House GOP officials point to their success in winning special House elections over the last 20 months, where in competitive races they lost only one, in southwestern Pennsylvania.
But analysts also point out how expensive those races were for Republicans, and how badly their candidates underperformed compared to Mr. Trump’s performance in 2016, or to past GOP House candidates in those districts.
That was the case in that Pennsylvania race in March, where Conor Lamb, a Democrat, edged out Republican Rick Saccone by about two-tenths of a percentage point, in a district Mr. Trump won by 20 points in 2016.
Mr. Lamb is now given the edge in his battle to win a new seat, part of the court-drawn maps the state is using in November, where he faces Rep. Keith Rothfus. It’s the only race in the country to pit two incumbents against each other.
A Monmouth University Poll released Wednesday gives Mr. Lamb a 54-42 lead over Mr. Rothfus, pointing to energized Democratic voters and a decidedly anti-Trump sentiment. Though he won the district by 2 percentage points in 2016, his approval rating is just 41 percent, compared to 58 percent disapproval.
Out of Pennsylvania’s 18 seats, 13 were won in 2016 by Republican candidates.
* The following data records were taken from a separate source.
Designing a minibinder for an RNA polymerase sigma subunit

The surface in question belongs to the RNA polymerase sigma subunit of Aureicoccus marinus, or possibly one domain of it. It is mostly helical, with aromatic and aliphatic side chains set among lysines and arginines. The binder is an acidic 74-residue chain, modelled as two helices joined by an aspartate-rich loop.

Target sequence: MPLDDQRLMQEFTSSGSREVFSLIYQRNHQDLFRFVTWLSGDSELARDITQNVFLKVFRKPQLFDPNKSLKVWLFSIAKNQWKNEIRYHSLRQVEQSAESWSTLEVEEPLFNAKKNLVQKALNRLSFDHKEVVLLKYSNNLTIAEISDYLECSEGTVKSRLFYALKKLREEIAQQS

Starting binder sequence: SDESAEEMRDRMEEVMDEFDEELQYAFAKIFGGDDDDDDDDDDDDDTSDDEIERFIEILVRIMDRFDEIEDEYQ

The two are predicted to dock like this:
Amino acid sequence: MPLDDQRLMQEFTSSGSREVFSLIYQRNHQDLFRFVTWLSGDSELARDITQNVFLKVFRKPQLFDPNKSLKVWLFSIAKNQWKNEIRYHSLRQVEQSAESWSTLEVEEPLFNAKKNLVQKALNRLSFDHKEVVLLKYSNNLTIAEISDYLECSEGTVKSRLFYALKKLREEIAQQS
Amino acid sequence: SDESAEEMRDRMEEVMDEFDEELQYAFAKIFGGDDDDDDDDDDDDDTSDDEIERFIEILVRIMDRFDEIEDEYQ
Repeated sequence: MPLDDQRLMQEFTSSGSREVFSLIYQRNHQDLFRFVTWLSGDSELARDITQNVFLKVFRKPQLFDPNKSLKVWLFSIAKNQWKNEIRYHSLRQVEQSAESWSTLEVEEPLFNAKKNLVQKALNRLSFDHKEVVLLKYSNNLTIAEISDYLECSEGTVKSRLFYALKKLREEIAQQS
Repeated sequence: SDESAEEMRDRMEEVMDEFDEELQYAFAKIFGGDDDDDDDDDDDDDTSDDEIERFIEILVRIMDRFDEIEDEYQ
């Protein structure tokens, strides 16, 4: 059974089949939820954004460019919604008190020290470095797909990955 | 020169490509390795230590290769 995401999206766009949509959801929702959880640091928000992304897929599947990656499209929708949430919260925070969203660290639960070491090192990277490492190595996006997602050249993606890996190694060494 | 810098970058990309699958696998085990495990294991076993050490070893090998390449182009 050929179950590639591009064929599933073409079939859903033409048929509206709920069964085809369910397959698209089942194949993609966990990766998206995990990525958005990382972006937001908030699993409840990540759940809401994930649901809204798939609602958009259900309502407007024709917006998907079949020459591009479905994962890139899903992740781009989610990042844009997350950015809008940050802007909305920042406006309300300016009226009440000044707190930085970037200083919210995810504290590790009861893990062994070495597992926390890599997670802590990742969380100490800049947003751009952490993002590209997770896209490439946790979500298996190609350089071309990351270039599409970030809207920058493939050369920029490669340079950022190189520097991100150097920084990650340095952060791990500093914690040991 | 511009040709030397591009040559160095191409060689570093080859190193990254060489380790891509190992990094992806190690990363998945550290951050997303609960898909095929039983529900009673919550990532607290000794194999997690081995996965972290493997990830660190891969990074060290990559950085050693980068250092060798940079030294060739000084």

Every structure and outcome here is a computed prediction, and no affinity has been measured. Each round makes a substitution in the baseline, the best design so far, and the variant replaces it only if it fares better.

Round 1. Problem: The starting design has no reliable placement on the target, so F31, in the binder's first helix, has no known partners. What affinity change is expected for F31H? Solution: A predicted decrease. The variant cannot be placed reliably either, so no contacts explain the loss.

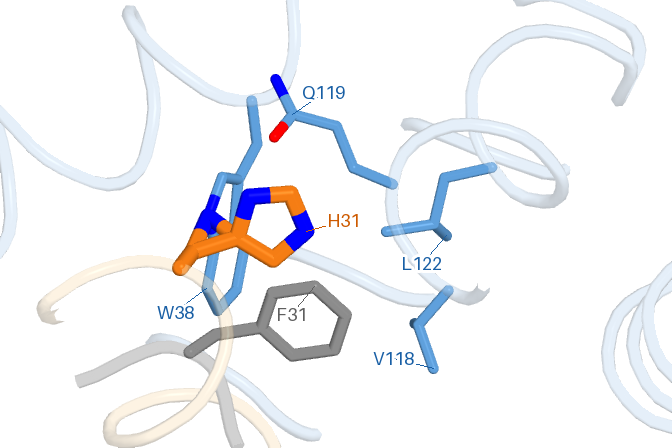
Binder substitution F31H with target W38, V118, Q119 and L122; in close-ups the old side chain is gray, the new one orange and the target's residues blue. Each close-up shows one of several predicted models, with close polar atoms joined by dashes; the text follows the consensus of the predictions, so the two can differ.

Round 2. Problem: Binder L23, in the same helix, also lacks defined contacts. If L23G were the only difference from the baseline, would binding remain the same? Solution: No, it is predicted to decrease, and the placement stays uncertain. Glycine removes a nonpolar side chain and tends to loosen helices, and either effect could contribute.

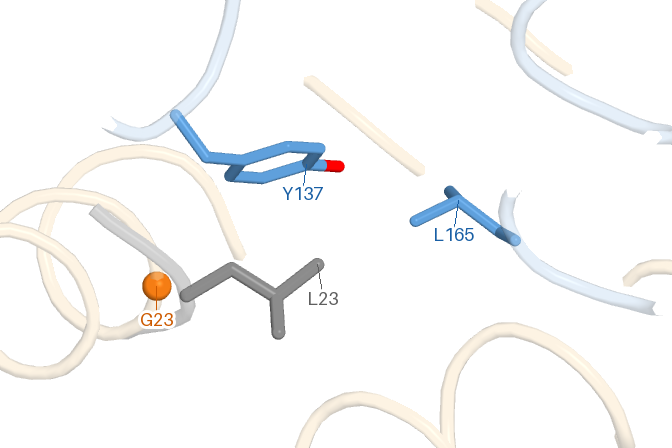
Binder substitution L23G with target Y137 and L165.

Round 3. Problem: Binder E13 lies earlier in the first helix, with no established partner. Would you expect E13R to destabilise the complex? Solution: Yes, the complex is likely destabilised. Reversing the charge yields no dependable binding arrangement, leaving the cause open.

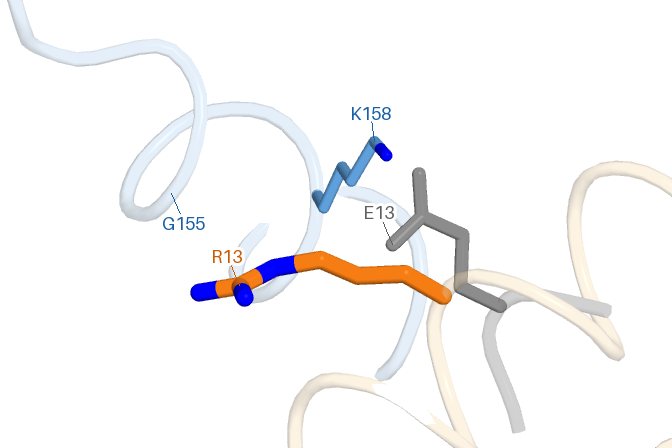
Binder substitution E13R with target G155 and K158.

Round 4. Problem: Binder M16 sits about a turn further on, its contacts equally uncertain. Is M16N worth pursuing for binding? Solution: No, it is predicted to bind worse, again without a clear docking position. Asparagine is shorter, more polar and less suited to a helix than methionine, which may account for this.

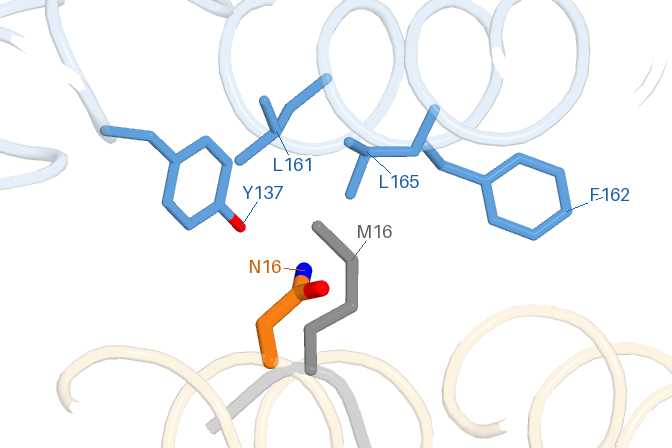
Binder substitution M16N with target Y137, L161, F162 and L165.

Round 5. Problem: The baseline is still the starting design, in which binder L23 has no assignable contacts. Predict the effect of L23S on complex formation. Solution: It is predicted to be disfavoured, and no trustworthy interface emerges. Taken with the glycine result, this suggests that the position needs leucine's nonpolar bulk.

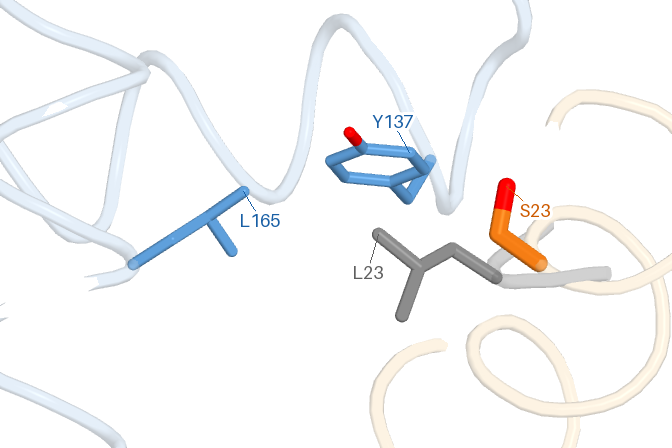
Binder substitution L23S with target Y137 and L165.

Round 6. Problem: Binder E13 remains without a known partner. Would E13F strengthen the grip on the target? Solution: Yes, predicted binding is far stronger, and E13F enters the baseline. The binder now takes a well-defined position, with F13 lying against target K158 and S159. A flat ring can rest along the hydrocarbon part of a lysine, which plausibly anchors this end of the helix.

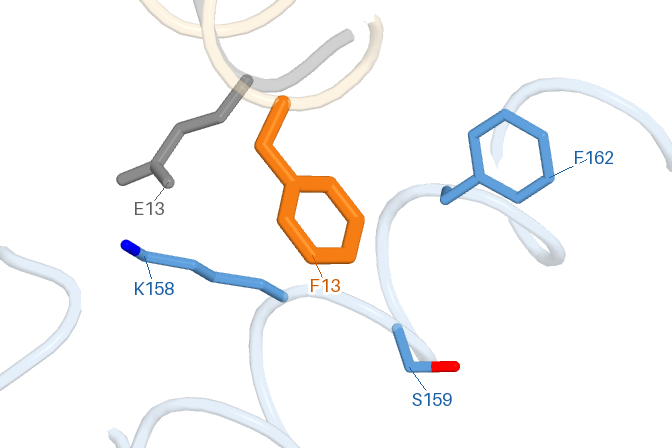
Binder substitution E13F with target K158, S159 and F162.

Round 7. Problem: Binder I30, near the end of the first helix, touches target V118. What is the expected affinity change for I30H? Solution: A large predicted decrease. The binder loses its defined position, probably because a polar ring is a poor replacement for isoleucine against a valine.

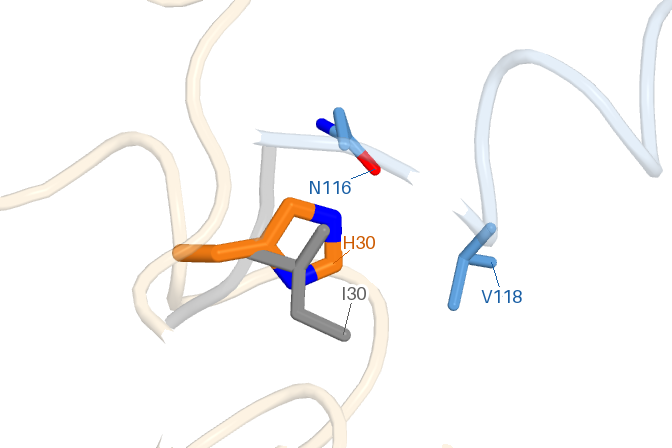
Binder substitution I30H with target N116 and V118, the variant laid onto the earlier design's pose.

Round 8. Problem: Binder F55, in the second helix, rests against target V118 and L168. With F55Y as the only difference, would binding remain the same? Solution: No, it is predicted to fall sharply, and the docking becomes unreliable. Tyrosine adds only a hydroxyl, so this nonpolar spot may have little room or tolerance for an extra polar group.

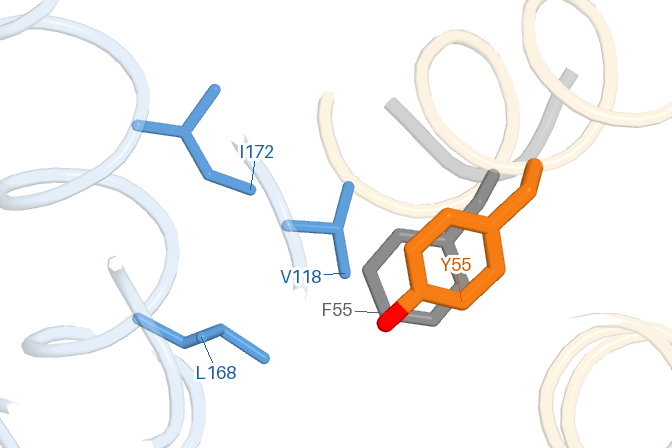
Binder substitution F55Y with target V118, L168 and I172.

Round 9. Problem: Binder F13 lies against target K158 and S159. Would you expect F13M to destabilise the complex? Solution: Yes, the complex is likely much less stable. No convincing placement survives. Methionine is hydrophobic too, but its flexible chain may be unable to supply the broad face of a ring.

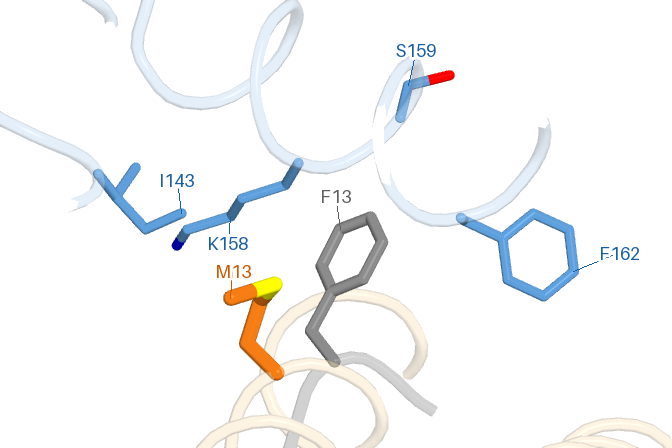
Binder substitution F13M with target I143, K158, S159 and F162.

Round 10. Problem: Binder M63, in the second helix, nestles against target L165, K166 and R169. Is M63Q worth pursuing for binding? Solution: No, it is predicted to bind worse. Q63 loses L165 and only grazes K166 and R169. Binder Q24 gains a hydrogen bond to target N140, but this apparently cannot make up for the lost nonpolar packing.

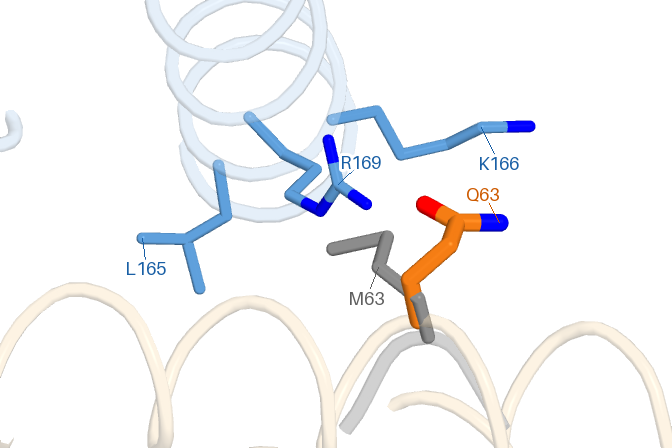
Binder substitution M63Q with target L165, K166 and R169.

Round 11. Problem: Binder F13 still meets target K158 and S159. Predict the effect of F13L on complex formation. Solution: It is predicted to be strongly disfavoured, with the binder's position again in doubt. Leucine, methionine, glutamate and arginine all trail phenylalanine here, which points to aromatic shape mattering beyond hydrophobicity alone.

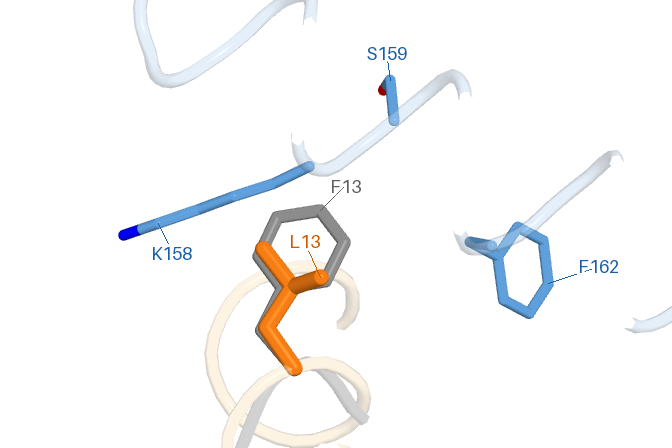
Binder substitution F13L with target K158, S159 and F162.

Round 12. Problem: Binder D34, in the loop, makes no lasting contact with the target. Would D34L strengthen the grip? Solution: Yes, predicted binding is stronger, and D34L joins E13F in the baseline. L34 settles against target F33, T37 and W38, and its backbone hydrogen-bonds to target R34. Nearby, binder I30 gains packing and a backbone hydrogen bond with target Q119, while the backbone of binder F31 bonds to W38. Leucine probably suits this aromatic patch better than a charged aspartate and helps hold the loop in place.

Analysts say the GOP’s take this year could be only 7.
“We have three that I would say are very likely to go Democratic, one that’s somewhat likely to go Democratic, and three what we’ll call could go any way, with maybe the 17th that leans Democratic,” said G. Terry Madonna, director of the Center for Politics and Public Affairs at Frankly & Marshall College in Lancaster. “The wave is what matters — the size of the wave.”